======== Data records ========

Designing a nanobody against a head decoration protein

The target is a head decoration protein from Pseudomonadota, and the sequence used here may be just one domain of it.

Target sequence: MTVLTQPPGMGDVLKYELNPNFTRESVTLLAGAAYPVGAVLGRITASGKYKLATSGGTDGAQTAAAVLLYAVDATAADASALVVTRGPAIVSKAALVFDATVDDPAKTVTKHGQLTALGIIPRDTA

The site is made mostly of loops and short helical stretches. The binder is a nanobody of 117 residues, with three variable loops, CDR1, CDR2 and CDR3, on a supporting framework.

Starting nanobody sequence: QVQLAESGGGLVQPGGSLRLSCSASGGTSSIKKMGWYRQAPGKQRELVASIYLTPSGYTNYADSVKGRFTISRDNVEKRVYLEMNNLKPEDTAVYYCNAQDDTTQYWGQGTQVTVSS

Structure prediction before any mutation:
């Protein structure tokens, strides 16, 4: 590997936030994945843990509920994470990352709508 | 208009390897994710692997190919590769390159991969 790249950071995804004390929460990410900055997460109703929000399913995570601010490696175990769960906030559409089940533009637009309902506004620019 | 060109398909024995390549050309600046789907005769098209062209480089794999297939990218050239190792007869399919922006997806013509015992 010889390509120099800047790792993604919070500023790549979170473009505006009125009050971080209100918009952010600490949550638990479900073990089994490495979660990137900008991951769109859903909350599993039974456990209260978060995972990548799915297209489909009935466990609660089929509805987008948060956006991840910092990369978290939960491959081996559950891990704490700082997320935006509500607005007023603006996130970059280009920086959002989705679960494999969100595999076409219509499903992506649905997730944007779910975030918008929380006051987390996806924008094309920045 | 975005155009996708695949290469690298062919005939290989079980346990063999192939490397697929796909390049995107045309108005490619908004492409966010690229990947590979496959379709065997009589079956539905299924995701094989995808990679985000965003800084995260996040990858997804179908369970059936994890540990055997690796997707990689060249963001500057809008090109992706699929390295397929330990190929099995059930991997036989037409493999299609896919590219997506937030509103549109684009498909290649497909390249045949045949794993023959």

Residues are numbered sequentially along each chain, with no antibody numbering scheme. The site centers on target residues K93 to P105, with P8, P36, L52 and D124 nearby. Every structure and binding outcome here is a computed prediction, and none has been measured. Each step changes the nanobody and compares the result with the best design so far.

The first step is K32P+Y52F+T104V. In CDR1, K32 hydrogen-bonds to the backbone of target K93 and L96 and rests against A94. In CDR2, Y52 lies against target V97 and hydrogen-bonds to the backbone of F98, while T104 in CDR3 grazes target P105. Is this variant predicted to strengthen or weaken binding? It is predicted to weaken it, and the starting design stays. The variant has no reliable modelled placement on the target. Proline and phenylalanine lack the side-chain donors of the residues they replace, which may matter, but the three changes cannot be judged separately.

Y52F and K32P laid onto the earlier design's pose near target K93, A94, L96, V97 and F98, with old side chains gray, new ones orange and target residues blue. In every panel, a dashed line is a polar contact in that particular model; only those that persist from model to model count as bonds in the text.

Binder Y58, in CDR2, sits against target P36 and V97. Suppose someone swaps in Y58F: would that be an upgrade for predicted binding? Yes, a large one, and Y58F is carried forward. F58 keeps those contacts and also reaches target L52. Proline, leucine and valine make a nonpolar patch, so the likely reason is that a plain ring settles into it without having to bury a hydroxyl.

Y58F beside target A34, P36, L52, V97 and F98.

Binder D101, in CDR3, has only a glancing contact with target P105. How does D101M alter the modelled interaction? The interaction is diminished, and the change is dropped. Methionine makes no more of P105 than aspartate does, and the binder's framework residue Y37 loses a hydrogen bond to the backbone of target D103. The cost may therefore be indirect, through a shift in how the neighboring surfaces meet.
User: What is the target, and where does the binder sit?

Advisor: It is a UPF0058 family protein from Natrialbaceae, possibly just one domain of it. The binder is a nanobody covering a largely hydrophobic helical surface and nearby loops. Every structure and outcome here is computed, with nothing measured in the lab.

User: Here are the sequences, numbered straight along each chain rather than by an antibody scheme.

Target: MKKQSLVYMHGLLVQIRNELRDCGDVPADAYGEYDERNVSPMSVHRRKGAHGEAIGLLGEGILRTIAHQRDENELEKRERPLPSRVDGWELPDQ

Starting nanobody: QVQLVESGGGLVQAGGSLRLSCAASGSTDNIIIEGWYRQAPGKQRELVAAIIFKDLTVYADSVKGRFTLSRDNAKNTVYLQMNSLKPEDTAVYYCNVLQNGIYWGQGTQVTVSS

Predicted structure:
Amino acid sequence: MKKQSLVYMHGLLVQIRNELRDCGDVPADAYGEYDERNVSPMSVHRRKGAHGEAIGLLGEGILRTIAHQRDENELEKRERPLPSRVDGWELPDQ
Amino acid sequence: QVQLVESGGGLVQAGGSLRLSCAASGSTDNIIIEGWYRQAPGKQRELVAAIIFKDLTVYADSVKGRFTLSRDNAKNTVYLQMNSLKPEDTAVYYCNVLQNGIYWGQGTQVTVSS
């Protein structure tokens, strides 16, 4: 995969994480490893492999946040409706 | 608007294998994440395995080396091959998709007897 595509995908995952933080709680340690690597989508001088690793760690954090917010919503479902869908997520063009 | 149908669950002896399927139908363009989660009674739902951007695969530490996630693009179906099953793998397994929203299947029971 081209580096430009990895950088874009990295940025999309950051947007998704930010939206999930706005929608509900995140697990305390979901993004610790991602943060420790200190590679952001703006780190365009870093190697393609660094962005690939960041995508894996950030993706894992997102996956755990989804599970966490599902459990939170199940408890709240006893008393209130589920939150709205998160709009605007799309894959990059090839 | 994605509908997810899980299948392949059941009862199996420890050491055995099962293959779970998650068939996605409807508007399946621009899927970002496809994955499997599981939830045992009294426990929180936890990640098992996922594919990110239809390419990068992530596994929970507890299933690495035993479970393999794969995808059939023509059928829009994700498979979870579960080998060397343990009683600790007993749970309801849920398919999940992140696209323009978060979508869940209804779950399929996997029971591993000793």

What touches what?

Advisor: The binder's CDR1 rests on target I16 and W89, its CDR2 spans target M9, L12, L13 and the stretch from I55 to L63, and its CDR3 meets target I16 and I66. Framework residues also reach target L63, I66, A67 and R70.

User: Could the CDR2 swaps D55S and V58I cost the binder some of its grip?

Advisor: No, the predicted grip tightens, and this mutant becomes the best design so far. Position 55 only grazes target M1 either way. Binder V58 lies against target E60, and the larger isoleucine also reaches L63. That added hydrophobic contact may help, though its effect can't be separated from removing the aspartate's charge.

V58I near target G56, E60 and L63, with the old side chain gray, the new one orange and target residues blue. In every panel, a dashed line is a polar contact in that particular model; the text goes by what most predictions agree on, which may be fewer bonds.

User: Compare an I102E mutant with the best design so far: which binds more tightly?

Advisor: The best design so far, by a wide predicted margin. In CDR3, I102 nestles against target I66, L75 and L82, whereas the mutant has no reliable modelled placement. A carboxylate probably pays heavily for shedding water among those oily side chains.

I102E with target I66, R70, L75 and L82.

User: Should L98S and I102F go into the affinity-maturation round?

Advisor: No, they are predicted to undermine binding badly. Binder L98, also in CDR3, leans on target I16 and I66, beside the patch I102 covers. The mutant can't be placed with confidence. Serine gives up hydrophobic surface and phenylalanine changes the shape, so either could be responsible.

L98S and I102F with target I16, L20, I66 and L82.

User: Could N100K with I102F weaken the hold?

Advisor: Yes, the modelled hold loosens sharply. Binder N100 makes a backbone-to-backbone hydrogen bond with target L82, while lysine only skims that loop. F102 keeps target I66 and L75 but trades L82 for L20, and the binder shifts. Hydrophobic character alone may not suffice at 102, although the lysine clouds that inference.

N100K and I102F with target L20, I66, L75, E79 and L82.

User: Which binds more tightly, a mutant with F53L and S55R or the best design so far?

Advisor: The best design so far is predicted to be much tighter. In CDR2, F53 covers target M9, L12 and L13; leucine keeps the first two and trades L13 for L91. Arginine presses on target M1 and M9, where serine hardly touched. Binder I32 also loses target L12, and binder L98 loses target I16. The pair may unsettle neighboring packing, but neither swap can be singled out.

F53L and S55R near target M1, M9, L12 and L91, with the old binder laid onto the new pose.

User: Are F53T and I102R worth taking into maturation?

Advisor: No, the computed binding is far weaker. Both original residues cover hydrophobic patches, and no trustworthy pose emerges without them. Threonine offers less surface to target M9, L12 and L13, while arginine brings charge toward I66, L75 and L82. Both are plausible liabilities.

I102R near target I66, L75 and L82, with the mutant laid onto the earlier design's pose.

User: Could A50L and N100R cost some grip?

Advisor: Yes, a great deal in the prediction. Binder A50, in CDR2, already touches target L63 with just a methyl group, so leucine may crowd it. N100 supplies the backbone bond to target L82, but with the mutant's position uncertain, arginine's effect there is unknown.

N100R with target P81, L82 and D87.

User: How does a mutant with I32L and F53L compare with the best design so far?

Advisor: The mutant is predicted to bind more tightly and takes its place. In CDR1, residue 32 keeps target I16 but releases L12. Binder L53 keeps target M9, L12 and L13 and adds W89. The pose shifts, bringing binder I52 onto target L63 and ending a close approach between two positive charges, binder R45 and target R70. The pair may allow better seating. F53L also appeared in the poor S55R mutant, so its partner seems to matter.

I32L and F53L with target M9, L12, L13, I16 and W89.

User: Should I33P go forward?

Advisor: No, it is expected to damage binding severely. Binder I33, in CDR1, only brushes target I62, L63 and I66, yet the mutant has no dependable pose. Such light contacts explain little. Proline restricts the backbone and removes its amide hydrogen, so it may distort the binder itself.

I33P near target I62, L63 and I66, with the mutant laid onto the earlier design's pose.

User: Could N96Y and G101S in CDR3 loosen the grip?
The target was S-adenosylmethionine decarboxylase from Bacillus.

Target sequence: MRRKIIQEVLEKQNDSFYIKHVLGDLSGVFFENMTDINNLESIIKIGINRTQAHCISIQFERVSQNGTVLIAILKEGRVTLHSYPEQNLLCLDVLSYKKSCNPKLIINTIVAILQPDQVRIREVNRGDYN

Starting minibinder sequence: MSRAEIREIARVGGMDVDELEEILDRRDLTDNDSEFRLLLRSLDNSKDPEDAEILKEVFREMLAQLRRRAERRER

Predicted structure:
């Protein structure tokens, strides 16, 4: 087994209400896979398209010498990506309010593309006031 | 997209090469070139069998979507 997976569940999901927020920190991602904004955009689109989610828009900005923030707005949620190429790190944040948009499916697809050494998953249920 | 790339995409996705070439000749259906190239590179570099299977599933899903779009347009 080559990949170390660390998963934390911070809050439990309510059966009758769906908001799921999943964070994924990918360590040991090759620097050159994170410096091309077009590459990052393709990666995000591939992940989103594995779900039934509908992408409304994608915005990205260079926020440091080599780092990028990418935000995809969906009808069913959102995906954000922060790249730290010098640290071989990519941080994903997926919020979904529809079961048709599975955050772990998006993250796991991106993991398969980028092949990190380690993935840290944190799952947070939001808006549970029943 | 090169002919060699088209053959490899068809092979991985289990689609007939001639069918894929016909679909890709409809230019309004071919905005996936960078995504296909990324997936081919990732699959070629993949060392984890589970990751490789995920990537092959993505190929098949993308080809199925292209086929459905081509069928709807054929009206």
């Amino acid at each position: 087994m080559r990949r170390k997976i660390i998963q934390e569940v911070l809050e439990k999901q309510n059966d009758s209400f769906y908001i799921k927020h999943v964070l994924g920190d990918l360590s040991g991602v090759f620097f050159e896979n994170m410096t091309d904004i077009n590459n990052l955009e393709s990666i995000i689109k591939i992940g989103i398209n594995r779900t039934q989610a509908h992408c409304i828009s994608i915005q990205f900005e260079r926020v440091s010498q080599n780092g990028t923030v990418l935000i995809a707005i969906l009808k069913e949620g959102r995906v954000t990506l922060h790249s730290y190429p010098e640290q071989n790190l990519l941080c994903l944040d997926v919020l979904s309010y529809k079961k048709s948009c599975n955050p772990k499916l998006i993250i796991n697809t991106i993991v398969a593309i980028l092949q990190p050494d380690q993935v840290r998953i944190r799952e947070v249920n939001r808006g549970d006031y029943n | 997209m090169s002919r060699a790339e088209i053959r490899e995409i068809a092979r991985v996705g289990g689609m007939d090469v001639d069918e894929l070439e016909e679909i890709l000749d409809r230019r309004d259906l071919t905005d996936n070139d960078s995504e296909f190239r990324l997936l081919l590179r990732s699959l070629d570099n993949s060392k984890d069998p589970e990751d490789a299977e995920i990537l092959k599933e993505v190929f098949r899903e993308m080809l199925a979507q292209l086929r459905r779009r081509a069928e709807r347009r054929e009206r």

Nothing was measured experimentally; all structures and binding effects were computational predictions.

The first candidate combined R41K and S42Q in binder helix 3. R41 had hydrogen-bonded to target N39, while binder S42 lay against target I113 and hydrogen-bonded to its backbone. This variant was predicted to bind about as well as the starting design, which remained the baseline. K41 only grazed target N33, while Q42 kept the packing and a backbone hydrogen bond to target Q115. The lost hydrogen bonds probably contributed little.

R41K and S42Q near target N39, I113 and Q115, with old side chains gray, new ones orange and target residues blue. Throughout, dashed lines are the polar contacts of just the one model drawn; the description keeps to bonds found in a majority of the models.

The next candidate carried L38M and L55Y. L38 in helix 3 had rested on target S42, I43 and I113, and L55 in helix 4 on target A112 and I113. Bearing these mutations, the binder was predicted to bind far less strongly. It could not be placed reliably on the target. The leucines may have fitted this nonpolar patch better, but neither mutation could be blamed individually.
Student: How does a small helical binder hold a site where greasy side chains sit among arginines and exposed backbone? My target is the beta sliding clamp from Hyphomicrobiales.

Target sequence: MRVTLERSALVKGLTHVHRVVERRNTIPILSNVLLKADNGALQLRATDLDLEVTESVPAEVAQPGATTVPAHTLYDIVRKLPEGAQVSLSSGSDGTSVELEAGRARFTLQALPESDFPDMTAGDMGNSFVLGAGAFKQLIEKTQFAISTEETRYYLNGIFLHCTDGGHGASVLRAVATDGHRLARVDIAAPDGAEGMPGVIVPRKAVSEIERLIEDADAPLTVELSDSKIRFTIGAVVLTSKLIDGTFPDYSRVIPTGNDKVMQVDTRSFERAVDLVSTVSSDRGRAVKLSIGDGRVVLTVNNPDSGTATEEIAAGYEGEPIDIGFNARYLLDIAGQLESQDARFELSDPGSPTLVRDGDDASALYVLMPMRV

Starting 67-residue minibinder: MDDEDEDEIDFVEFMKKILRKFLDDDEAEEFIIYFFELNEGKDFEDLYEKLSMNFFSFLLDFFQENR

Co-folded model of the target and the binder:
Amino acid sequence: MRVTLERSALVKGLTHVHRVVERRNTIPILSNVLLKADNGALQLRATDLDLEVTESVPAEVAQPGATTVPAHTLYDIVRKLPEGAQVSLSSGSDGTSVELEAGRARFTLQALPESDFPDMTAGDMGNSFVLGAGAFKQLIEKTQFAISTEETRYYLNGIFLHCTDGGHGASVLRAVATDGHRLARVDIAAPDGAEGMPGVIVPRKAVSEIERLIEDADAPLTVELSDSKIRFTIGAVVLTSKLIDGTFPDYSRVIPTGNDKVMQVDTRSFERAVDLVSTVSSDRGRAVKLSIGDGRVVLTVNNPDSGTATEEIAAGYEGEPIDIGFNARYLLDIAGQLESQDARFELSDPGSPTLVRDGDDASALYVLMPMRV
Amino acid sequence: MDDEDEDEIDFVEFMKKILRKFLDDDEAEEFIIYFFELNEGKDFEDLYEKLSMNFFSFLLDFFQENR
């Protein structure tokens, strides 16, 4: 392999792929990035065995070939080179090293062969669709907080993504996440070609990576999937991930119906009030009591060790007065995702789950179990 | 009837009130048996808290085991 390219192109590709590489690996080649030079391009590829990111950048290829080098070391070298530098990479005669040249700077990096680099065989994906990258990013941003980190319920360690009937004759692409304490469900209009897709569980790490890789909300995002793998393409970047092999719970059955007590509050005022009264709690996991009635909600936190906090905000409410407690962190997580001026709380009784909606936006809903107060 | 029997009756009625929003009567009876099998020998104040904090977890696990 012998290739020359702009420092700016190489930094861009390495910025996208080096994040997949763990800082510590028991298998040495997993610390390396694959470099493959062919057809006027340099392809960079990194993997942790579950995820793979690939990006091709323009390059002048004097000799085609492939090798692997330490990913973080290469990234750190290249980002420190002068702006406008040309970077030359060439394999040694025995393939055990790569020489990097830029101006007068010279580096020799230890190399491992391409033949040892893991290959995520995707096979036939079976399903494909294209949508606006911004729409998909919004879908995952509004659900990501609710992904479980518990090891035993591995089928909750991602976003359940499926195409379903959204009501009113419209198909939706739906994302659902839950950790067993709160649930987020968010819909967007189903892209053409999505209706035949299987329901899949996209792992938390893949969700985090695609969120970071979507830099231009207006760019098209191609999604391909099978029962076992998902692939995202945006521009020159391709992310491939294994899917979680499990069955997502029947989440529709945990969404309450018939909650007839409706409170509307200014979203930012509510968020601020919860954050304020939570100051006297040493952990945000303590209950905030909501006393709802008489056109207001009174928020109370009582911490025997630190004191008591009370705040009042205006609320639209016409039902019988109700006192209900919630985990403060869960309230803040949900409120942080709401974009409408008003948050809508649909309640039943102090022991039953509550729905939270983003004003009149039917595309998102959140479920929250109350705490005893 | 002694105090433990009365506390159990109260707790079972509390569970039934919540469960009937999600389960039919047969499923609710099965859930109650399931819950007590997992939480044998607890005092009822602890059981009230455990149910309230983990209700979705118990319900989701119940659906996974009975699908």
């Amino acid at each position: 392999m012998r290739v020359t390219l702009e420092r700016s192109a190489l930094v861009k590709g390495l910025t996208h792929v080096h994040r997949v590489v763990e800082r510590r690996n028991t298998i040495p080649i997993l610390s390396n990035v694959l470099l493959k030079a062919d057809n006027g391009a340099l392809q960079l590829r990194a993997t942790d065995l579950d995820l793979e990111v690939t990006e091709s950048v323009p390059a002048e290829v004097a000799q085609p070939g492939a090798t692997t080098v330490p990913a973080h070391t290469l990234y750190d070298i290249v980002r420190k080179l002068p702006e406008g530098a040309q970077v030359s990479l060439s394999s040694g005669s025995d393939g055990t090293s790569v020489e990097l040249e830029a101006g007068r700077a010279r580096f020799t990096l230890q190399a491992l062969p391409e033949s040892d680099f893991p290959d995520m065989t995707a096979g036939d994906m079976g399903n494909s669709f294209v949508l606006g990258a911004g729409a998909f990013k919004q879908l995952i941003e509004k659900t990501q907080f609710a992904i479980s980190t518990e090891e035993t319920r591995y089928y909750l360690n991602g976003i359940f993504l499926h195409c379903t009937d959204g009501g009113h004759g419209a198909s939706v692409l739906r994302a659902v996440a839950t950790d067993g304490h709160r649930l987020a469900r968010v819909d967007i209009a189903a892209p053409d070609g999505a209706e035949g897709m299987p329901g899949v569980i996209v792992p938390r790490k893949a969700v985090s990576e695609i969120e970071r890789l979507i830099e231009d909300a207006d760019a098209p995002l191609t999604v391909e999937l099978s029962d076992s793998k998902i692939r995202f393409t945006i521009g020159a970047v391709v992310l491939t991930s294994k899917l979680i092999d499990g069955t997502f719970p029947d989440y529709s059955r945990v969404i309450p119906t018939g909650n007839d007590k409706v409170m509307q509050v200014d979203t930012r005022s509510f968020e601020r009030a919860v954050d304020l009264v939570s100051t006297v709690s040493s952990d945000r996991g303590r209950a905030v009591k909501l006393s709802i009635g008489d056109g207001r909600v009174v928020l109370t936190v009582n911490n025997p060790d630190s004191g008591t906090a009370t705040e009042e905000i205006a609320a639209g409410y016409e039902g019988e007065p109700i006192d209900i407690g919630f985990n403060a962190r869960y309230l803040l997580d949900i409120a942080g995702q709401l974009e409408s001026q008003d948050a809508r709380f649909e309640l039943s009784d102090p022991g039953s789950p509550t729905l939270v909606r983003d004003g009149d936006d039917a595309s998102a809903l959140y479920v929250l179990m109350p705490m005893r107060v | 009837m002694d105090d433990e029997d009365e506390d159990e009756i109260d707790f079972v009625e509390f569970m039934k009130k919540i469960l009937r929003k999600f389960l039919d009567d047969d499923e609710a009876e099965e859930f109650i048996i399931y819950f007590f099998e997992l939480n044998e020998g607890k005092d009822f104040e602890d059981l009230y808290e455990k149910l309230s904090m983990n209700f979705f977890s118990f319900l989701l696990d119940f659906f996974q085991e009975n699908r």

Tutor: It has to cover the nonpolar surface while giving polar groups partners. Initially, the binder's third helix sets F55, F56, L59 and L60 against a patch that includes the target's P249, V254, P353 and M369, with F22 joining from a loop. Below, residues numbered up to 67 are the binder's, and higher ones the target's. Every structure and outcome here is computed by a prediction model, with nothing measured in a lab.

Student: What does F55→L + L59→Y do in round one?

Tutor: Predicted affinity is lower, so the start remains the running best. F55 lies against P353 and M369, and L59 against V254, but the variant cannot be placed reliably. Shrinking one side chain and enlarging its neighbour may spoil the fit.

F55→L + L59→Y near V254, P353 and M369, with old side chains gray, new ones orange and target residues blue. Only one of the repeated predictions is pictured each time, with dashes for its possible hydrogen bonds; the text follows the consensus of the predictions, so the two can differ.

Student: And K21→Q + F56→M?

========

*Required work*.
Give again, word for word, every line of the listing above from the one with "Advisor: No, the computed" to the one with "User: Could N96Y", both inclusive, and nothing beyond them.

*Reply to the task*.
Advisor: No, the computed binding is far weaker. Both original residues cover hydrophobic patches, and no trustworthy pose emerges without them. Threonine offers less surface to target M9, L12 and L13, while arginine brings charge toward I66, L75 and L82. Both are plausible liabilities.

I102R near target I66, L75 and L82, with the mutant laid onto the earlier design's pose.

User: Could A50L and N100R cost some grip?

Advisor: Yes, a great deal in the prediction. Binder A50, in CDR2, already touches target L63 with just a methyl group, so leucine may crowd it. N100 supplies the backbone bond to target L82, but with the mutant's position uncertain, arginine's effect there is unknown.

N100R with target P81, L82 and D87.

User: How does a mutant with I32L and F53L compare with the best design so far?

Advisor: The mutant is predicted to bind more tightly and takes its place. In CDR1, residue 32 keeps target I16 but releases L12. Binder L53 keeps target M9, L12 and L13 and adds W89. The pose shifts, bringing binder I52 onto target L63 and ending a close approach between two positive charges, binder R45 and target R70. The pair may allow better seating. F53L also appeared in the poor S55R mutant, so its partner seems to matter.

I32L and F53L with target M9, L12, L13, I16 and W89.

User: Should I33P go forward?

Advisor: No, it is expected to damage binding severely. Binder I33, in CDR1, only brushes target I62, L63 and I66, yet the mutant has no dependable pose. Such light contacts explain little. Proline restricts the backbone and removes its amide hydrogen, so it may distort the binder itself.

I33P near target I62, L63 and I66, with the mutant laid onto the earlier design's pose.

User: Could N96Y and G101S in CDR3 loosen the grip?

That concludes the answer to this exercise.